A rectangular fence has a perimeter of 1080 feet. The length is 3 feet more than twice the width. I need to know the dimensions and how to figure it out.

width: w

length: 2w+3

so 2w + 2(2w+3) = 1080

solve

I am sure you can take it from here.

how do you do two step equations

don't know what you mean by 'two step' equations but here is how I would continue

2w + 2(2w+3) = 1080
2w + 4w + 6 = 1080
6w = 1080 - 6
6w = 1074
w = 179

then length = 2w + 3 = 2(179) + 3 = 361

To find the dimensions of the rectangular fence, we can set up a system of equations based on the given information.

Let's assume the width of the fence is "x" feet. According to the problem, the length is 3 feet more than twice the width. So, the length can be represented as "2x + 3" feet.

The formula for the perimeter of a rectangle is given by P = 2L + 2W, where P is the perimeter, L is the length, and W is the width.

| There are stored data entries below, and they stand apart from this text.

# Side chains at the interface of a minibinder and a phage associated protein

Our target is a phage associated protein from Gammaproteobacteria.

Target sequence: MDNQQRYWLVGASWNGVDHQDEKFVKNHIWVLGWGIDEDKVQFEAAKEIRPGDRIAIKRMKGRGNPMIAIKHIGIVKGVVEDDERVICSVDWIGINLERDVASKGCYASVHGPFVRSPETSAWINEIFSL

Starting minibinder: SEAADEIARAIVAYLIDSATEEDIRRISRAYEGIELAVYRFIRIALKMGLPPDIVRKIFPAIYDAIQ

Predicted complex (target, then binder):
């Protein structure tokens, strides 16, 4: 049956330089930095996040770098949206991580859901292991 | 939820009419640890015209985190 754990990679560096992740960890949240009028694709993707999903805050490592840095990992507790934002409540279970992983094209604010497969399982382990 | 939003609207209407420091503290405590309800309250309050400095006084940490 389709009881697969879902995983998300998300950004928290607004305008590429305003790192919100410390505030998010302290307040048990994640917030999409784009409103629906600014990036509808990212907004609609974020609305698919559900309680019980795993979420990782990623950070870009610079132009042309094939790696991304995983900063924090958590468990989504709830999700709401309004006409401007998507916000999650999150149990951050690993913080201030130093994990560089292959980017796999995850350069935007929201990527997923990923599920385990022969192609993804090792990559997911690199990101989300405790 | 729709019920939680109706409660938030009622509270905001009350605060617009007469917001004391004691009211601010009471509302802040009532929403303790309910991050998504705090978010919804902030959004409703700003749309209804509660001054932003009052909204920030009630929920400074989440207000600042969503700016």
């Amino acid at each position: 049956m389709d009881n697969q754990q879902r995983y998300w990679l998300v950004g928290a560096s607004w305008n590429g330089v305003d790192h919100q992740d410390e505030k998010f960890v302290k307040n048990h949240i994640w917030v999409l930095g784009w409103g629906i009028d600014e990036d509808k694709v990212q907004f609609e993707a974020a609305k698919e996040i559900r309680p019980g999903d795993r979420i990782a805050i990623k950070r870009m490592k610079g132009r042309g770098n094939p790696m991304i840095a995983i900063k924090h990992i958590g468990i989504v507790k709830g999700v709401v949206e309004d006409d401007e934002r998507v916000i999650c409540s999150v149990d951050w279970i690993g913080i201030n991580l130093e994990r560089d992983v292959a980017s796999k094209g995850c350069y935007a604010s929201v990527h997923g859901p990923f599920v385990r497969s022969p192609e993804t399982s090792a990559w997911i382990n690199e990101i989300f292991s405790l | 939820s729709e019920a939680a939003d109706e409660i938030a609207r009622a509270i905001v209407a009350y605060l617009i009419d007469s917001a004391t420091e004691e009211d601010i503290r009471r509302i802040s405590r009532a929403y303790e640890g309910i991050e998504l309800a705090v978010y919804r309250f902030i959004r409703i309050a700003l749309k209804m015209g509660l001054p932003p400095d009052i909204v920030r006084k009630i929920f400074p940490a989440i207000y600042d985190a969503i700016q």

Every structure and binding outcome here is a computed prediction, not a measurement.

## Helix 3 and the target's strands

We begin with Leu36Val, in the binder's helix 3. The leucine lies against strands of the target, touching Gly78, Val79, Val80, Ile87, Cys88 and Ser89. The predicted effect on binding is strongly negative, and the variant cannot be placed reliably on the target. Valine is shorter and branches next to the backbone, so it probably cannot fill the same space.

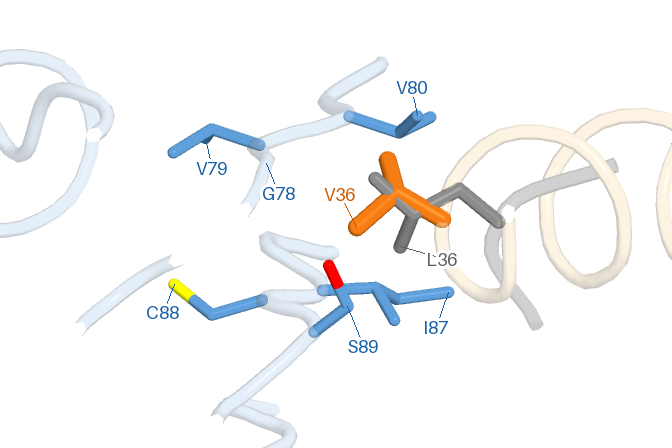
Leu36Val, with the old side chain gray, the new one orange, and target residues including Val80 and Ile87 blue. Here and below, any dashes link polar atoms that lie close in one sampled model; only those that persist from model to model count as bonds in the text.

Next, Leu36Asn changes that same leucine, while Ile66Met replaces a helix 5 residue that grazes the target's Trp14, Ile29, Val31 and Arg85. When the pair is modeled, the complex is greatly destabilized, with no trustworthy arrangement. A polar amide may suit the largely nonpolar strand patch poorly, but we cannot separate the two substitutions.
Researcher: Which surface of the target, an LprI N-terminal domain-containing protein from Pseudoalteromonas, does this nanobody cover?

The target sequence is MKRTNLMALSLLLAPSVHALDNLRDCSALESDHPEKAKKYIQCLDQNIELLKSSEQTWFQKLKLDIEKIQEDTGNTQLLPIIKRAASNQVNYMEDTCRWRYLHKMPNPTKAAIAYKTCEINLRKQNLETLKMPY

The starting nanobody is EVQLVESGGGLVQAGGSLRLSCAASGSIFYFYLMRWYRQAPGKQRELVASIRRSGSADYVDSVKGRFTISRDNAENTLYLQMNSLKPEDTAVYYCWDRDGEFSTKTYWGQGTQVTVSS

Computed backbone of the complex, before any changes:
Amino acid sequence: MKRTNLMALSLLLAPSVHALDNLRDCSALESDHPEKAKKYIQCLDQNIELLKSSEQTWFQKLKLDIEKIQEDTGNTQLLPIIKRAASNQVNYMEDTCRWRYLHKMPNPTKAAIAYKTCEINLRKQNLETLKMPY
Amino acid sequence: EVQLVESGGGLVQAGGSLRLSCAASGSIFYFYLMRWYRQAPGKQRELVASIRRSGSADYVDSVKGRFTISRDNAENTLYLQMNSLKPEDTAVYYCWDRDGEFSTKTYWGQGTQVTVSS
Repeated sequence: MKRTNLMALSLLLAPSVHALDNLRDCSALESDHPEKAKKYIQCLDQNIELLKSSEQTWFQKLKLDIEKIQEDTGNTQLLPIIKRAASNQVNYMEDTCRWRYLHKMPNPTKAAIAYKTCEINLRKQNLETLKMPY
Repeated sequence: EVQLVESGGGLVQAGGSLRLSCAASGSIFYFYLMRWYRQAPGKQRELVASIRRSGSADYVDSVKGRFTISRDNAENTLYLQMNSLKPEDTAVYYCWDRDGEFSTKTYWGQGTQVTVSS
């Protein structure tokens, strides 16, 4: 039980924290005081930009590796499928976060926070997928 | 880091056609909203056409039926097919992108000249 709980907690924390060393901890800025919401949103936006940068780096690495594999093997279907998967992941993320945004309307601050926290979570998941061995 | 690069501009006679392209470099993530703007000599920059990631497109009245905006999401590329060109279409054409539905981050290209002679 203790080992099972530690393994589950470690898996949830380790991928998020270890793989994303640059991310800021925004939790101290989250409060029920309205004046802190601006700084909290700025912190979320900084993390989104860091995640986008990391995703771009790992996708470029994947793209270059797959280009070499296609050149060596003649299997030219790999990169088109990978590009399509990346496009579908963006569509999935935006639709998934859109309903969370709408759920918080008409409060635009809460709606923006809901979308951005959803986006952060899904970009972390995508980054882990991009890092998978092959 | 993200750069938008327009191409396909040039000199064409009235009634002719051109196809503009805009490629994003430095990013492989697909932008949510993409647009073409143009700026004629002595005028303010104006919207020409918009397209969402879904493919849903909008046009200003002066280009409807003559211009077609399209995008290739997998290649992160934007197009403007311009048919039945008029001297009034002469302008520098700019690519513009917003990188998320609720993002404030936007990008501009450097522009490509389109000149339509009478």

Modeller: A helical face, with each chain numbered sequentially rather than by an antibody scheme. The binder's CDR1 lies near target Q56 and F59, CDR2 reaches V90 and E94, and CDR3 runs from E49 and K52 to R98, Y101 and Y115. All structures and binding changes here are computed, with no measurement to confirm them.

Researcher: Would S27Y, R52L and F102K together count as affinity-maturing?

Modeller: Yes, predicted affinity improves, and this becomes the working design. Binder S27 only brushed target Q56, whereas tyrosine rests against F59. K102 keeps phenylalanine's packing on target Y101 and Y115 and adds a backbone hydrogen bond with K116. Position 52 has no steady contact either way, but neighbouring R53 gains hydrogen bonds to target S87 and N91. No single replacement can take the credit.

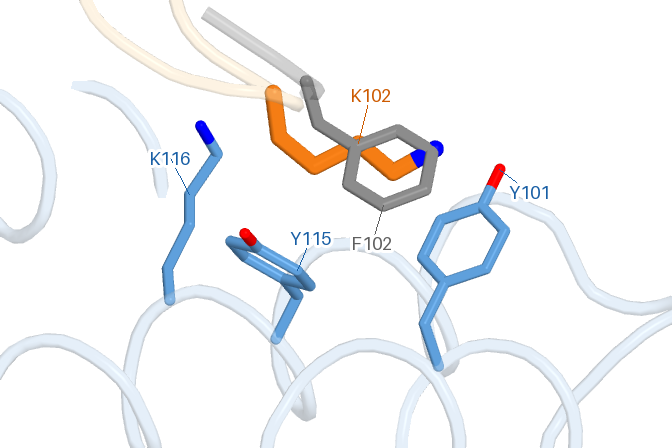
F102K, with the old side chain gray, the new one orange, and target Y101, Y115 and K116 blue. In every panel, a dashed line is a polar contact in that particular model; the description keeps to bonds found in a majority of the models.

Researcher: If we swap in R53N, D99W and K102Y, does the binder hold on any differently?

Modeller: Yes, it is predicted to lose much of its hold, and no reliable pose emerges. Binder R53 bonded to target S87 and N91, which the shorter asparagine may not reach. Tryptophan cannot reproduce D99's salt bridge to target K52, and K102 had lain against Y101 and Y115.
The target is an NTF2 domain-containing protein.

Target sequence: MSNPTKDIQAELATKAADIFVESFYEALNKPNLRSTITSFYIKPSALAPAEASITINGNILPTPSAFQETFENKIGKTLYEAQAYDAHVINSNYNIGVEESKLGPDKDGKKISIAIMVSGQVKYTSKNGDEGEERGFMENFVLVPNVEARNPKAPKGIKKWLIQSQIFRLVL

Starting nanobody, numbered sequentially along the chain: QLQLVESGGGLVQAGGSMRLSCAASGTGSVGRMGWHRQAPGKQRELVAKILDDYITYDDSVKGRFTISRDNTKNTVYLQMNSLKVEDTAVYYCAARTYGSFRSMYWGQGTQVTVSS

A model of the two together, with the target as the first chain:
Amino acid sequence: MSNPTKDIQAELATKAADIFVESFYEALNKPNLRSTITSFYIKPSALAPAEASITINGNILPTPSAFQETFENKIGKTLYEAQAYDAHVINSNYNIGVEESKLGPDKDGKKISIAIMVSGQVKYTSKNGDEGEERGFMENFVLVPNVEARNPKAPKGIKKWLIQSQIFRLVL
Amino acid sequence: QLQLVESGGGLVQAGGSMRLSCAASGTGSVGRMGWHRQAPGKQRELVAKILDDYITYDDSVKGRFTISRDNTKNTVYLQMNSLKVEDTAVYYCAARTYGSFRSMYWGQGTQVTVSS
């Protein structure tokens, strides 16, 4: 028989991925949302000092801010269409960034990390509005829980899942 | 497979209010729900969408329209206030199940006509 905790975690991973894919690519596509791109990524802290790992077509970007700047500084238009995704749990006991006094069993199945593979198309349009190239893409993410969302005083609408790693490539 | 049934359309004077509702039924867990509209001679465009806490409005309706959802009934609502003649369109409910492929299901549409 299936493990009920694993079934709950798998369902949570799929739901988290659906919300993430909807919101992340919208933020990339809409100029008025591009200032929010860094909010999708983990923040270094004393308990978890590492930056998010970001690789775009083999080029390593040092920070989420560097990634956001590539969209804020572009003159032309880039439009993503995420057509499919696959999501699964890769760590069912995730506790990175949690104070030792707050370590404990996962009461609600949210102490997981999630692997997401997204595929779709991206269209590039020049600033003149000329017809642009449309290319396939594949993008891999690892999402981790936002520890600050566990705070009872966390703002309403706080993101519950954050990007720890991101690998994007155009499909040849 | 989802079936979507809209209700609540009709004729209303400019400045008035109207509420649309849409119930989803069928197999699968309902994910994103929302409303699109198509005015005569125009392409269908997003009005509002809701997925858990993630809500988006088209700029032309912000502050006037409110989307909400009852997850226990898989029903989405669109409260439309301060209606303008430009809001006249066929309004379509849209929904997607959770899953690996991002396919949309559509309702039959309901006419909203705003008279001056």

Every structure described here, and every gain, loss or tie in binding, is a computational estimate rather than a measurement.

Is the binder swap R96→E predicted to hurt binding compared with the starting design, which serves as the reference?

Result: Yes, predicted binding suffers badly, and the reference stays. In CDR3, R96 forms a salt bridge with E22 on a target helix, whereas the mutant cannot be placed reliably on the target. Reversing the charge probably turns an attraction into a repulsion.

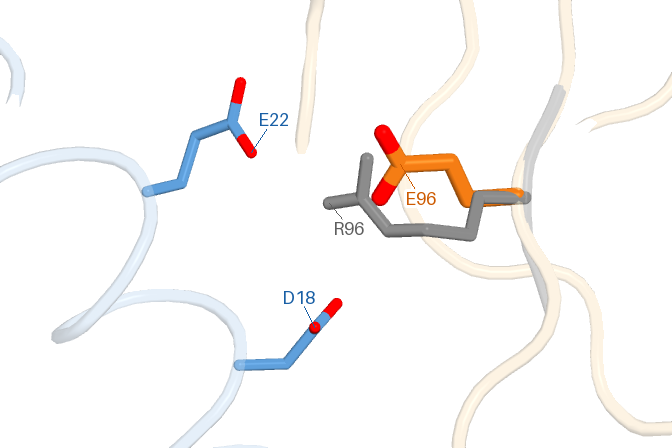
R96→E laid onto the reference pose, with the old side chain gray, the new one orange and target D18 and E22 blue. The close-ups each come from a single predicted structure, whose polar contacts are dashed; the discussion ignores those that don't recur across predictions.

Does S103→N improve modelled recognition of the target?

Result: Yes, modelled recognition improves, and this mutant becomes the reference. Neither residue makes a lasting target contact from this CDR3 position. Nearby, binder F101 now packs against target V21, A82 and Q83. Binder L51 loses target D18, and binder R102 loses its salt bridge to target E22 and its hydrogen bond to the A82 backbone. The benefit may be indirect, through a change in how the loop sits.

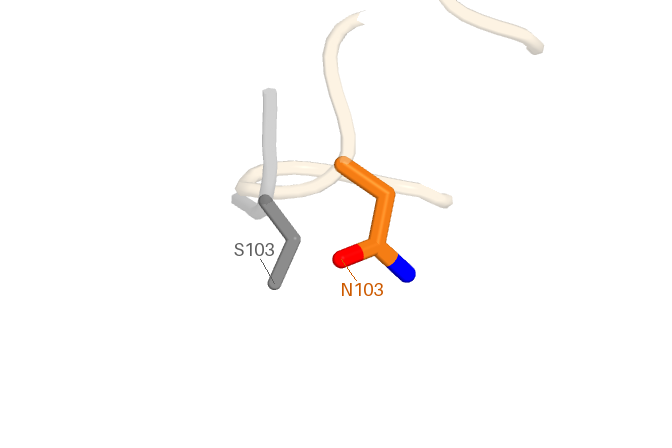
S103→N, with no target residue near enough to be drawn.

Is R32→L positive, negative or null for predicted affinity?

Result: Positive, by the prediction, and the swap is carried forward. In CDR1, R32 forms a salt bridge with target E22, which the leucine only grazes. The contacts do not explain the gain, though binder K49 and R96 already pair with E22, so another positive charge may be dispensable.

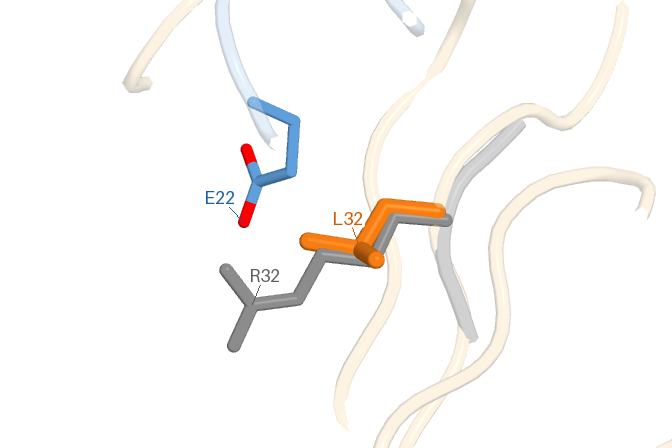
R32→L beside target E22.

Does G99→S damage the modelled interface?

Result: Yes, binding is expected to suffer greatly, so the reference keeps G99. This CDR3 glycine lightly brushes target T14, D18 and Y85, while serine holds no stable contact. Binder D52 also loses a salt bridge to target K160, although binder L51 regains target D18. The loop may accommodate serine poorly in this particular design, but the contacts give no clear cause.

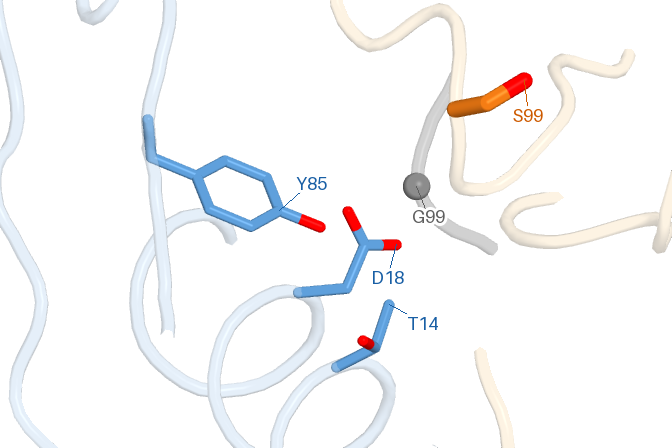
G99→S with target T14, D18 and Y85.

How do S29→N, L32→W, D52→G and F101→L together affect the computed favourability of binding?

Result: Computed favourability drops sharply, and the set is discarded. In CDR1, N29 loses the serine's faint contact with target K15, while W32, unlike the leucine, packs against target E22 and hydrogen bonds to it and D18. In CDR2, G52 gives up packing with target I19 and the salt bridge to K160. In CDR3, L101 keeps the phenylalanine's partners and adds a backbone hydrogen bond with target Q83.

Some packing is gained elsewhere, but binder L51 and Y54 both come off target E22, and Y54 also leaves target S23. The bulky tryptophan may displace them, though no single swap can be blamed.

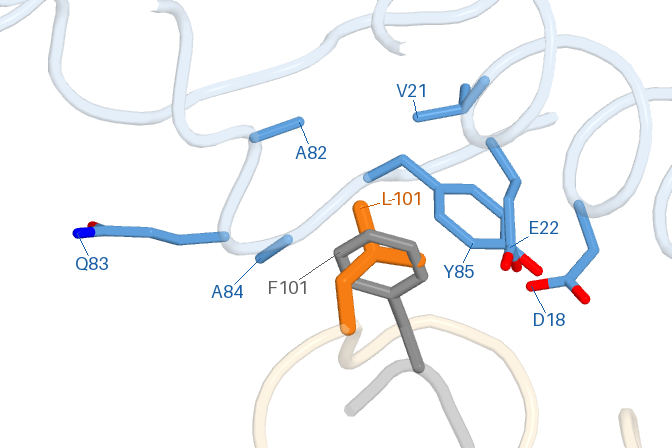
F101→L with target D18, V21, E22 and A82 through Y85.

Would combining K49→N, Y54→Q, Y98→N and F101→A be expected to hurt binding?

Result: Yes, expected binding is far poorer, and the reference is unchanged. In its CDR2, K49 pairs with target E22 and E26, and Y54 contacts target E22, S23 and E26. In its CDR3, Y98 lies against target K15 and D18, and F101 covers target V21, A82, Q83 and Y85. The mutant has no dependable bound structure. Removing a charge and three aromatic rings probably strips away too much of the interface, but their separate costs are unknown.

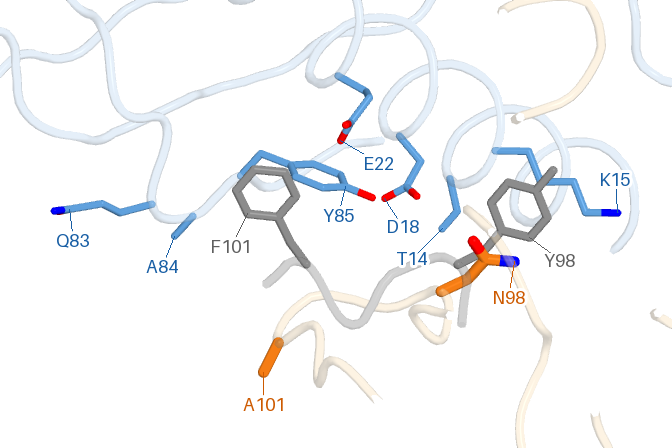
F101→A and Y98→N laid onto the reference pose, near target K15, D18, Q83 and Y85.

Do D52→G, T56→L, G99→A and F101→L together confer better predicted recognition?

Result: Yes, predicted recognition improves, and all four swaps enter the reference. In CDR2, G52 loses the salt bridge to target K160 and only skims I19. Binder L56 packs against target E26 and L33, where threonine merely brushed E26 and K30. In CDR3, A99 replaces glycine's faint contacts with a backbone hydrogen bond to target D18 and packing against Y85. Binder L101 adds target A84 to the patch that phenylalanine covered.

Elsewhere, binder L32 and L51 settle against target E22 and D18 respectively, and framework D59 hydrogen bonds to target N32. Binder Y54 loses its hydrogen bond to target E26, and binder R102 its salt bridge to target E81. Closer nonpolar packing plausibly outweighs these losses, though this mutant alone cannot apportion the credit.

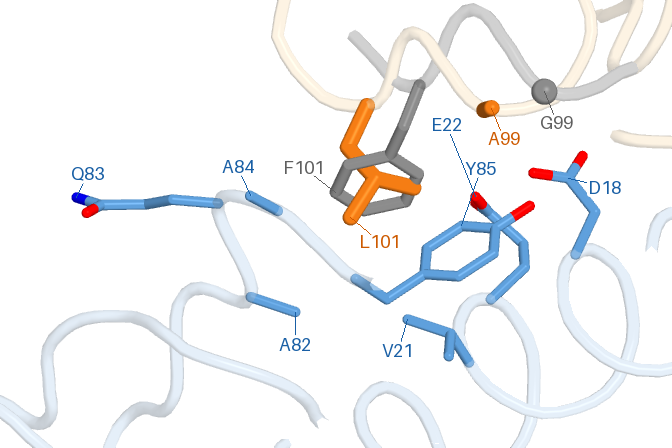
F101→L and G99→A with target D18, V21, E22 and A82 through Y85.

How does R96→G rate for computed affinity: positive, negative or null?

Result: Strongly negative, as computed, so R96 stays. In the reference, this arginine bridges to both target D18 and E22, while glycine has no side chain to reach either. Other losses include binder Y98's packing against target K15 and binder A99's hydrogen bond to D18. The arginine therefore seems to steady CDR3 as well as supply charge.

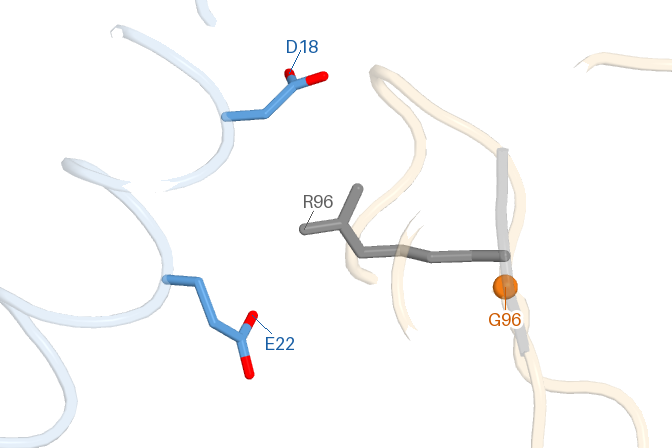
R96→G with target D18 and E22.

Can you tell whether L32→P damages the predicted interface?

Substituting the given values, we have:
1080 = 2(2x + 3) + 2x

Simplifying the equation, we get:
1080 = 4x + 6 + 2x

Combining like terms, we have:
1080 = 6x + 6

Now, we can isolate the variable:
1080 - 6 = 6x
1074 = 6x

Dividing both sides by 6:
x = 1074 / 6
x = 179

So, the width of the rectangular fence is 179 feet. Now we can find the length by substituting the value of the width into the given formula:
Length = 2x + 3
Length = 2(179) + 3
Length = 358 + 3
Length = 361

Therefore, the dimensions of the rectangular fence are 179 feet by 361 feet.